5 Lessons Using Bank Customer Lifetime Value Data
Banks don’t respect the power of understanding customer lifetime value (CLV). It is the one performance metric with the highest correlation to long-term bank profitability, around 88%. It is more important than margin, cost of funds, non-interest income, and loan profitability COMBINED. Not only do few banks calculate it, but many banks also spend resources destroying CLV without knowing it. This article looks at five ways to use customer lifetime value data to make an immediate difference in bank performance.
What Is Customer Lifetime Value and How To Calculate It
Customer Lifetime Value predicts how much value an individual customer will bring to your bank over time. We have discussed the importance of the CLV metric HERE, or bankers can look up our favorite academic paper on the topic “Counting Your Customers Research Paper 2004” by Fader, Hardie, and Lee at Wharton.

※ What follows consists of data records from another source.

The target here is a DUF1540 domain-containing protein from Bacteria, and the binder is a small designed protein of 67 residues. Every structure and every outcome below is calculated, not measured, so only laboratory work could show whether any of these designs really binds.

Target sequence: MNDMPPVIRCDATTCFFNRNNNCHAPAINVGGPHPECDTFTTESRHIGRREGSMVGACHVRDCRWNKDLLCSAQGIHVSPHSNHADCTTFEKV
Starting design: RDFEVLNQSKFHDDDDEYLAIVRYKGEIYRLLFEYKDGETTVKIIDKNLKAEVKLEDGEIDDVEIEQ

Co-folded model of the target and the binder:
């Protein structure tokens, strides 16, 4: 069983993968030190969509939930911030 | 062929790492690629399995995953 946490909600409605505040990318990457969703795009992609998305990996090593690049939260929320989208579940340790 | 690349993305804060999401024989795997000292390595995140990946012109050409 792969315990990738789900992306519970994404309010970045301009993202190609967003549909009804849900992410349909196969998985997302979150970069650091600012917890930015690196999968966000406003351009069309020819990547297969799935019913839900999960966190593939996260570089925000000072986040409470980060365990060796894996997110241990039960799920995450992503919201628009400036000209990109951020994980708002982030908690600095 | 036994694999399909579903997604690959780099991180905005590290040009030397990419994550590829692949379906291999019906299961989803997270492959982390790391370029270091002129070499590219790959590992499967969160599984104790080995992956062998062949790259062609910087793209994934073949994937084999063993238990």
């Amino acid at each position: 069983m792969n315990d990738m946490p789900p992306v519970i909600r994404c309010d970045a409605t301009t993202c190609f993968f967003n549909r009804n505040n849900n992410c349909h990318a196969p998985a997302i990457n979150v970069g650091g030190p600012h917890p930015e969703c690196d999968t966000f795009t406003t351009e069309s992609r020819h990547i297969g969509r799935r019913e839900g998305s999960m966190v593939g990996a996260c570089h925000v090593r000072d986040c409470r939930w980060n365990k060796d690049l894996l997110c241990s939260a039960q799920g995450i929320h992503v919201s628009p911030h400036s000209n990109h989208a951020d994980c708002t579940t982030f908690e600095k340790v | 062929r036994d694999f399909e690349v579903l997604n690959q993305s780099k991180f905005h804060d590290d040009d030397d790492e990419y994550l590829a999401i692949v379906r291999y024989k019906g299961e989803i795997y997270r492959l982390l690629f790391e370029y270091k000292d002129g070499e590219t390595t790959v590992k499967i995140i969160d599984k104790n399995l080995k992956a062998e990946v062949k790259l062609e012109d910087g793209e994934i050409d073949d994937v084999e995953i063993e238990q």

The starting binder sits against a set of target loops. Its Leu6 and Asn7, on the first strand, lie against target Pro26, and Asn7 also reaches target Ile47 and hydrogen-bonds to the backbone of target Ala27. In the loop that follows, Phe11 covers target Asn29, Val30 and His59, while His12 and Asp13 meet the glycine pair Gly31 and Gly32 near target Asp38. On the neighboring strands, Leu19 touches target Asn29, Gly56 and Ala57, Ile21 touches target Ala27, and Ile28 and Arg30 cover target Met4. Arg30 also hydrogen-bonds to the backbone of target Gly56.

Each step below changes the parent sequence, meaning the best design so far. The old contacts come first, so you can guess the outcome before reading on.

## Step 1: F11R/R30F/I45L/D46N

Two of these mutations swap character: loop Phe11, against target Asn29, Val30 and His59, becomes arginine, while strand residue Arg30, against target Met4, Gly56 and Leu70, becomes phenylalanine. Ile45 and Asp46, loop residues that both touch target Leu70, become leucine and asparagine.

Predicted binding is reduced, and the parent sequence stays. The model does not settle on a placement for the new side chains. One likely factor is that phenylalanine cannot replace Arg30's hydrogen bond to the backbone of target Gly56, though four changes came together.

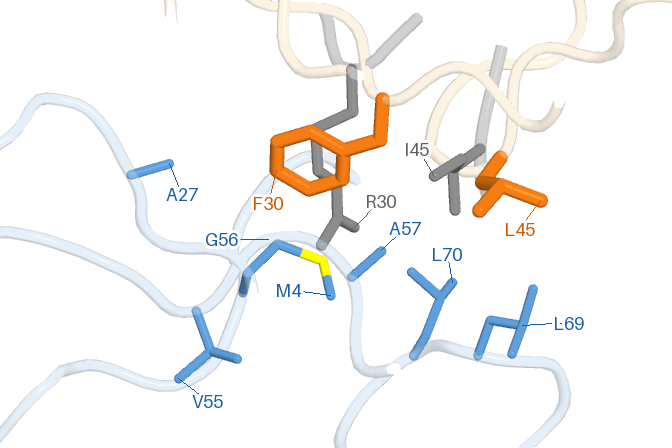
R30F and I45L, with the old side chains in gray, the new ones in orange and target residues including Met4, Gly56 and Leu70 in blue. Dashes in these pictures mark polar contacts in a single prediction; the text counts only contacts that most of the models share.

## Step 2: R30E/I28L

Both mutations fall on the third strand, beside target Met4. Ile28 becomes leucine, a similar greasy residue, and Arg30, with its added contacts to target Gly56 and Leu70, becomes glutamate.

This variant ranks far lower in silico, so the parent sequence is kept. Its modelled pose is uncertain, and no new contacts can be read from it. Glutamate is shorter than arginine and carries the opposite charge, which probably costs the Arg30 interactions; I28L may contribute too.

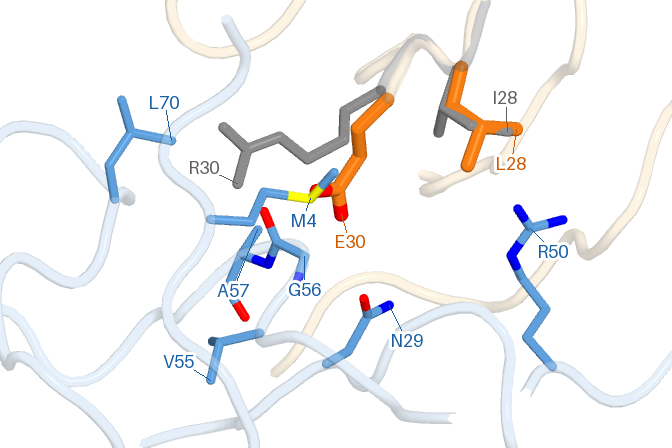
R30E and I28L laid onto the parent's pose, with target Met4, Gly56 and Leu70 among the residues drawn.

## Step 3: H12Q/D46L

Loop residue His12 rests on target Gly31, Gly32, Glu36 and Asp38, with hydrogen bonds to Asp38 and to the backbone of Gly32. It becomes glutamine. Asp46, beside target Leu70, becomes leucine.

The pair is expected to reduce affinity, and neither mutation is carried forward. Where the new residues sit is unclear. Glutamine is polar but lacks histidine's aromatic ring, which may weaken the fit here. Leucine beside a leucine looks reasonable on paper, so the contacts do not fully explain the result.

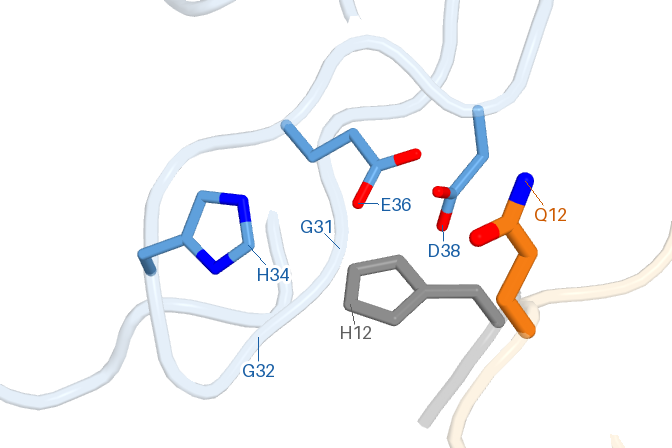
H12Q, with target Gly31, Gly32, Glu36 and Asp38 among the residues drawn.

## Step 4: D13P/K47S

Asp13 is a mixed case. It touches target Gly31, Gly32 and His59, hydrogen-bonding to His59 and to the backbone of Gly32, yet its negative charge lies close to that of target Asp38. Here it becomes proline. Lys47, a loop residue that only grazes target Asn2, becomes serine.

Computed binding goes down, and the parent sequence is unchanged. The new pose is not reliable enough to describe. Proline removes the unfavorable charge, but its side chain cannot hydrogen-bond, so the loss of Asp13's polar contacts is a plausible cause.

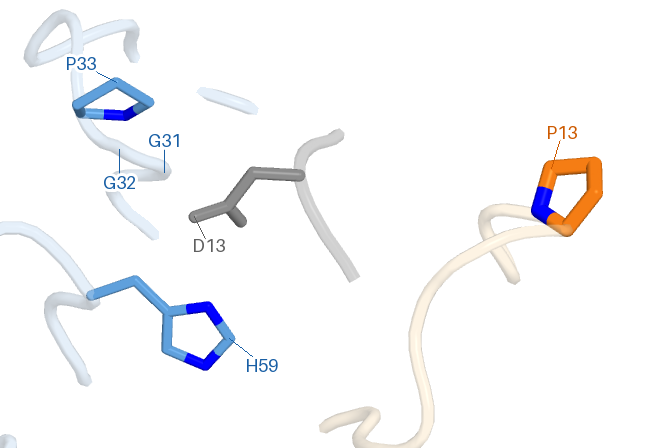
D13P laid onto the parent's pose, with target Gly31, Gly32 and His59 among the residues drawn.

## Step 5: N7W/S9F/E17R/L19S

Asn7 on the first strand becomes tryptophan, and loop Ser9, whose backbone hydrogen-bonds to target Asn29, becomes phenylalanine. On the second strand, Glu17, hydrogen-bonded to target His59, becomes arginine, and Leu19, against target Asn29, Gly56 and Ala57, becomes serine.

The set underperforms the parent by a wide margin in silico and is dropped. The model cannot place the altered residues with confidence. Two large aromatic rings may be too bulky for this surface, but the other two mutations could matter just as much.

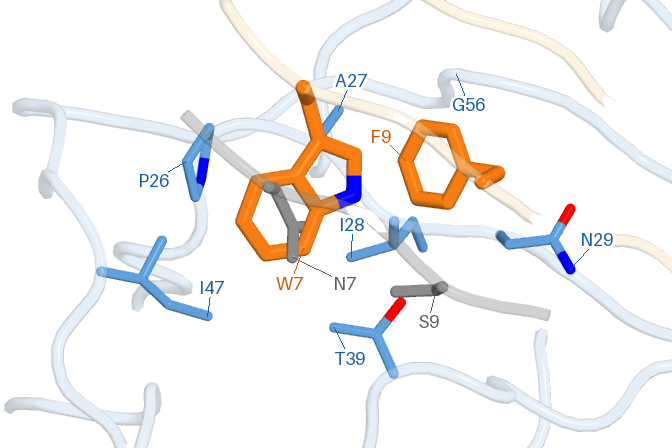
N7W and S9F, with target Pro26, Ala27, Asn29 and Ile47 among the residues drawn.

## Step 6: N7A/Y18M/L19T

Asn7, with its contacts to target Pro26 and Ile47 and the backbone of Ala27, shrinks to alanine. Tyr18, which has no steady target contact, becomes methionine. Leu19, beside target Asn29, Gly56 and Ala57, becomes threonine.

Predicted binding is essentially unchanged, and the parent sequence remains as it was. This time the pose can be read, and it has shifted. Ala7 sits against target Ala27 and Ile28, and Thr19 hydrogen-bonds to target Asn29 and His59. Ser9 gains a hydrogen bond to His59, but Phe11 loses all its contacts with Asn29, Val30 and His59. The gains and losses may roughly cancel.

Any bank with an intern and a spreadsheet can get started on CLV. While getting a good data set is different for different industries, for banking, the minimum requirement is to pull transaction data for about 5,000 customers over the course of at least two years. Bankers can start with revenue and just one product, like loans over time, or they can use pricing products like our Loan Command to aggregate a variety of products and calculate the risk-adjusted profitability. This will dramatically improve the model’s fit and power to the point that it will place you in the top 5% of banks for accuracy.
Just having this data in a spreadsheet can provide bankers material insight, but to go further, bankers can append all sorts of other data to the data set and then apply machine learning to it either by using languages like R BTYDplus or Python Lifetimes if someone knows how to code or by using an open-source package such as FoCVS (called “Focus”). It takes about 15 minutes to set up by answering basic questions about the data and then running the model.
Once you have individual values, we like to split them into quantile buckets of 20% so that you now have five quintiles to analyze. This is granular enough to provide actionable insight to immediately impact profitability while not being so granular that it slows down calculation and analysis.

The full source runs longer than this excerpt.